The string "disfavour" appears in some lines of the entries that follow; copy each such line.

EXTRACTED ENTRIES:
/---

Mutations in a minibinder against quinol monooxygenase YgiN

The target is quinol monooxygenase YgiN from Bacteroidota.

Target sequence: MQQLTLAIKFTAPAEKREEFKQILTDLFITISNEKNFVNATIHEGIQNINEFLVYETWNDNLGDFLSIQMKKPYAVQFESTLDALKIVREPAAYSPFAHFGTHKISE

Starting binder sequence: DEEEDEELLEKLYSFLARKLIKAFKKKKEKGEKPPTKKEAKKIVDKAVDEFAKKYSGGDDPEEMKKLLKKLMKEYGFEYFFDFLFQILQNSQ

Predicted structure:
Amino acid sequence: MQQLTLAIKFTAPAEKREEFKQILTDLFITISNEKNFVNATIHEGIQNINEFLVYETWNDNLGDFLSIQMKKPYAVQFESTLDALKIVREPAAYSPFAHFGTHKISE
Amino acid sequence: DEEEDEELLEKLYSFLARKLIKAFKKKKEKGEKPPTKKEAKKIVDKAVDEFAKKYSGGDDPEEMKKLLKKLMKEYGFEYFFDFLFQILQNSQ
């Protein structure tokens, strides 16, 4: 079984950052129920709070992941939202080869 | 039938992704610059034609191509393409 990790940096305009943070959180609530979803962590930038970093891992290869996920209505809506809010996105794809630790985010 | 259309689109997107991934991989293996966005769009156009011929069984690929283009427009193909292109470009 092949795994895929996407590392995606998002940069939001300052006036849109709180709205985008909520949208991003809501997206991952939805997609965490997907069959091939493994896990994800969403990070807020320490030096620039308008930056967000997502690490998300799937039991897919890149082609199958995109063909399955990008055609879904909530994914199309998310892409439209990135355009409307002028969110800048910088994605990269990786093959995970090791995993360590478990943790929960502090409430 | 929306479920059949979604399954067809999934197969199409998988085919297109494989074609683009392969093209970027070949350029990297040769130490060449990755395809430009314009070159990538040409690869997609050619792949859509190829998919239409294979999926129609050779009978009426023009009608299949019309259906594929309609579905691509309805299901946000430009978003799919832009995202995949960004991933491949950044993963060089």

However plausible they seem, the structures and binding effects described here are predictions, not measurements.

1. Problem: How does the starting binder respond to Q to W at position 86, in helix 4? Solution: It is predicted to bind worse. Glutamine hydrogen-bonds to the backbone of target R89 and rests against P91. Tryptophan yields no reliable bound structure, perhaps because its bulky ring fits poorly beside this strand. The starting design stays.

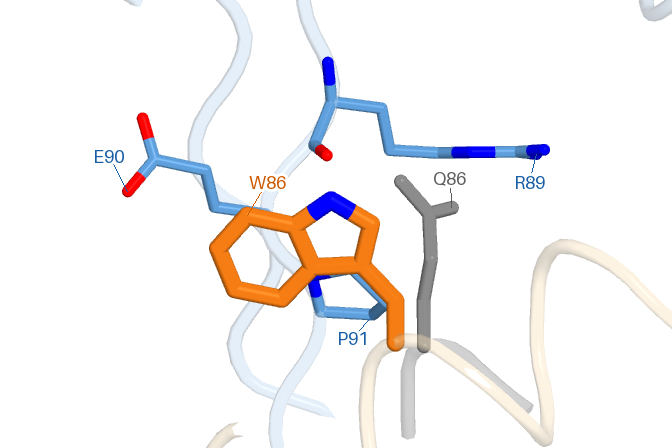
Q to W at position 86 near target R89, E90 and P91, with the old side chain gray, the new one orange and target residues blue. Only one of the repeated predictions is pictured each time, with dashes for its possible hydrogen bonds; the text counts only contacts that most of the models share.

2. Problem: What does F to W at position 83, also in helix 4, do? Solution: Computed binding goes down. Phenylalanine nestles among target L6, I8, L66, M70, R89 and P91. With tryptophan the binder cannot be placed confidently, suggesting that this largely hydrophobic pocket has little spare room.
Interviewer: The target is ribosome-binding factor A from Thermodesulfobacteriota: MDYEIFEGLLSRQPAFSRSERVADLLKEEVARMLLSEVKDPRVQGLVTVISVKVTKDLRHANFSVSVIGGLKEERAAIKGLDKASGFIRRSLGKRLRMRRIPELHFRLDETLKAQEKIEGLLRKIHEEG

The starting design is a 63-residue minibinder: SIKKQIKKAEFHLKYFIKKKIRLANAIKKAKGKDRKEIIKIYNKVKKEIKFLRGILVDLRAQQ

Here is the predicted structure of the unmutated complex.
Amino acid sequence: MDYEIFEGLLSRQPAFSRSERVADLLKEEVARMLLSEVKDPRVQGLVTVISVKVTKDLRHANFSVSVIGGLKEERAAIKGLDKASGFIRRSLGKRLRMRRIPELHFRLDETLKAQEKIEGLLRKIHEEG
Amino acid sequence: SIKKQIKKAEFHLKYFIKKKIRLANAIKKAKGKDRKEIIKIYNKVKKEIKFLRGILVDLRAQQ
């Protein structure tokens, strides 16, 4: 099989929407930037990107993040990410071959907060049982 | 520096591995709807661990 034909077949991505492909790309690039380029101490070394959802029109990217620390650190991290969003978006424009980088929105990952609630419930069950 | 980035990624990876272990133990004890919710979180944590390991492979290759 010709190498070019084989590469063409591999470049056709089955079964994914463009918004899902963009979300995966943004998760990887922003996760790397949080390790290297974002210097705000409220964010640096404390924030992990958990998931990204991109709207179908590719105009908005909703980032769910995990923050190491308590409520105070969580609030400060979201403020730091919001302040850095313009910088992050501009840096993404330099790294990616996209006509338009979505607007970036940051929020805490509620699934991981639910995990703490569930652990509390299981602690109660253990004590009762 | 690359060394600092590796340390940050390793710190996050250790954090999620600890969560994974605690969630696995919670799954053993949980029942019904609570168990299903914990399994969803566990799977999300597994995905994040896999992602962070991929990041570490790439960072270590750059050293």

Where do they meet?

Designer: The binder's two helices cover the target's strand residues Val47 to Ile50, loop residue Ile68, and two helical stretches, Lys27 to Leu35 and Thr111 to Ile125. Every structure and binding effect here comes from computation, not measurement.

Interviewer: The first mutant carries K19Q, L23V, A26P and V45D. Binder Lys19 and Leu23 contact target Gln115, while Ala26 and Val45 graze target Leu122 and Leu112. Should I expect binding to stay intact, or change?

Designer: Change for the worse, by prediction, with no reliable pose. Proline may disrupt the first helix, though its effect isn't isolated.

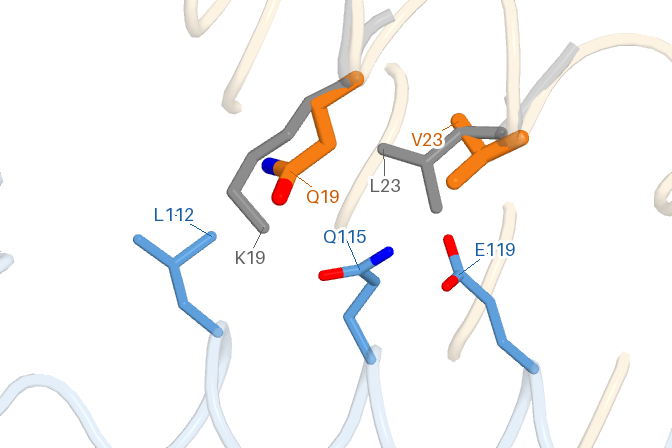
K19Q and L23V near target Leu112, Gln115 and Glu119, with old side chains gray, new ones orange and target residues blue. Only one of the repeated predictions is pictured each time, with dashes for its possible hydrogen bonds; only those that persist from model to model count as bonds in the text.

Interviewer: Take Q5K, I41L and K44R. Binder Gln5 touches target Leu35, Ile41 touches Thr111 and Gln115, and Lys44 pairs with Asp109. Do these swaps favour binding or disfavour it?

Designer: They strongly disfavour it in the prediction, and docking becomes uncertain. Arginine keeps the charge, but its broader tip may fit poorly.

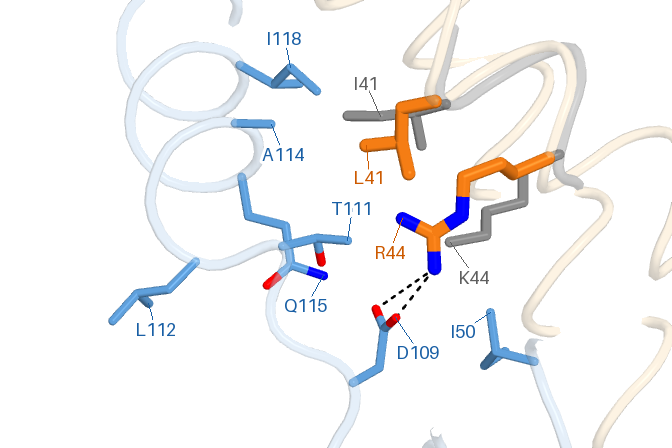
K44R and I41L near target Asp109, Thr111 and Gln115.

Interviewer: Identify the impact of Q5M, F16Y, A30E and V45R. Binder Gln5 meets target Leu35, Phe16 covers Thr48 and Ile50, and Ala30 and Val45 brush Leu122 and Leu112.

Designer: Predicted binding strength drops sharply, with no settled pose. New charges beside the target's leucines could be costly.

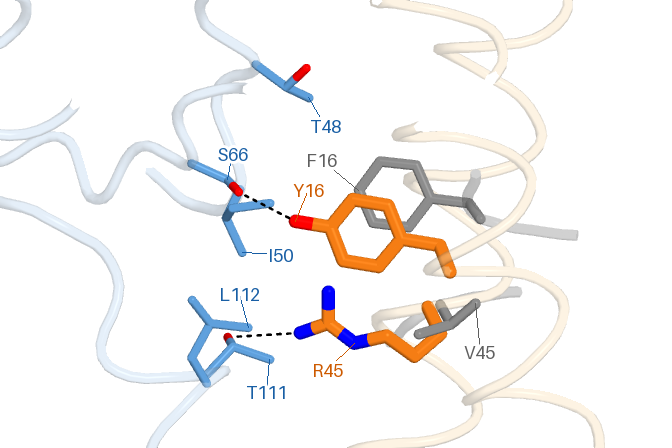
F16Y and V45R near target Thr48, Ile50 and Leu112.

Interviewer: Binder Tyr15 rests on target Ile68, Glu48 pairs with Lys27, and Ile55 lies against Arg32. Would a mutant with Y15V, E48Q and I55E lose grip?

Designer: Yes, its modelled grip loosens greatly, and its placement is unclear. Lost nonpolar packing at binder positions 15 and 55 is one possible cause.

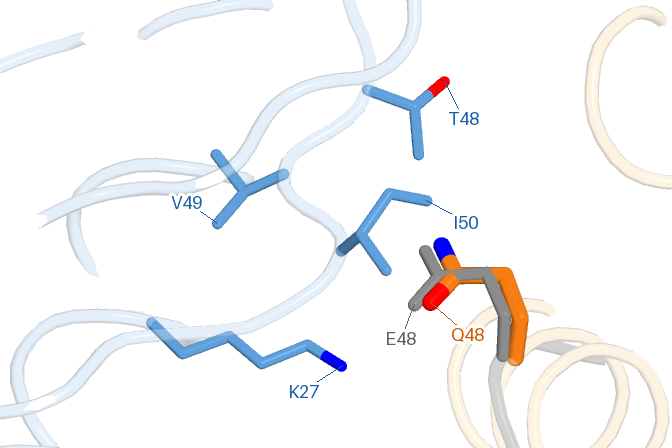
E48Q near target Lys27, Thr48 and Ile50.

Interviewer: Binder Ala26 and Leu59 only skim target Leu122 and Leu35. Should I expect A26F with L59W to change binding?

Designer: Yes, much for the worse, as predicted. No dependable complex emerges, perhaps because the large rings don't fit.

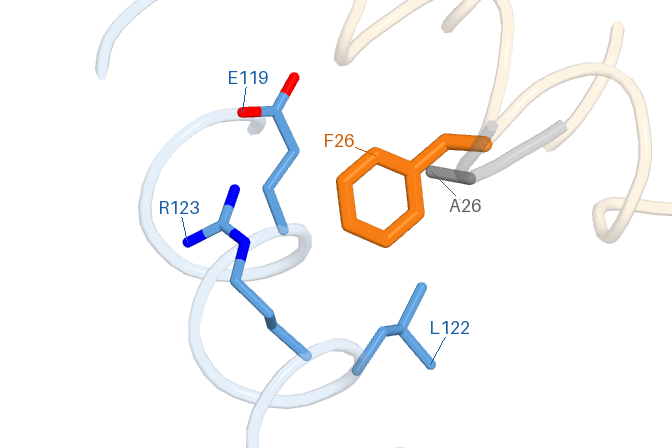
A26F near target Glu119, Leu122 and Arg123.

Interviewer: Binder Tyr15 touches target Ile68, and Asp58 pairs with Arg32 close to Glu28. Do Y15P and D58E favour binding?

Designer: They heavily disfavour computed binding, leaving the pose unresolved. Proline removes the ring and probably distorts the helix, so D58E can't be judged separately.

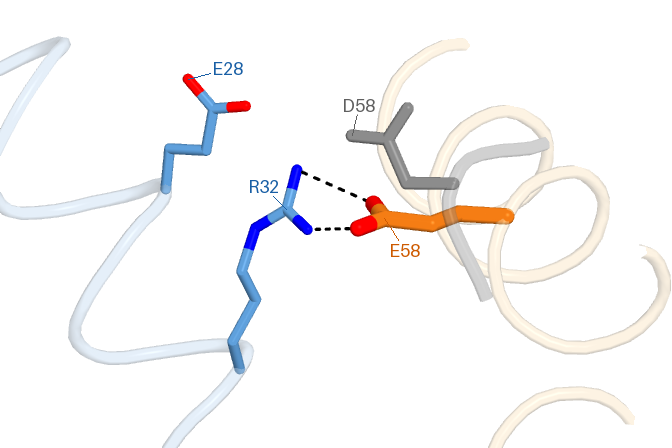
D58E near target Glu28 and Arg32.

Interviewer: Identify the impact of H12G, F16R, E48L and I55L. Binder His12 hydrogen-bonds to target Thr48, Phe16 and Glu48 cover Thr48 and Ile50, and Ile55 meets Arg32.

\---

COMPLETED EXERCISE:
Interviewer: Take Q5K, I41L and K44R. Binder Gln5 touches target Leu35, Ile41 touches Thr111 and Gln115, and Lys44 pairs with Asp109. Do these swaps favour binding or disfavour it?
Designer: They strongly disfavour it in the prediction, and docking becomes uncertain. Arginine keeps the charge, but its broader tip may fit poorly.
Designer: They heavily disfavour computed binding, leaving the pose unresolved. Proline removes the ring and probably distorts the helix, so D58E can't be judged separately.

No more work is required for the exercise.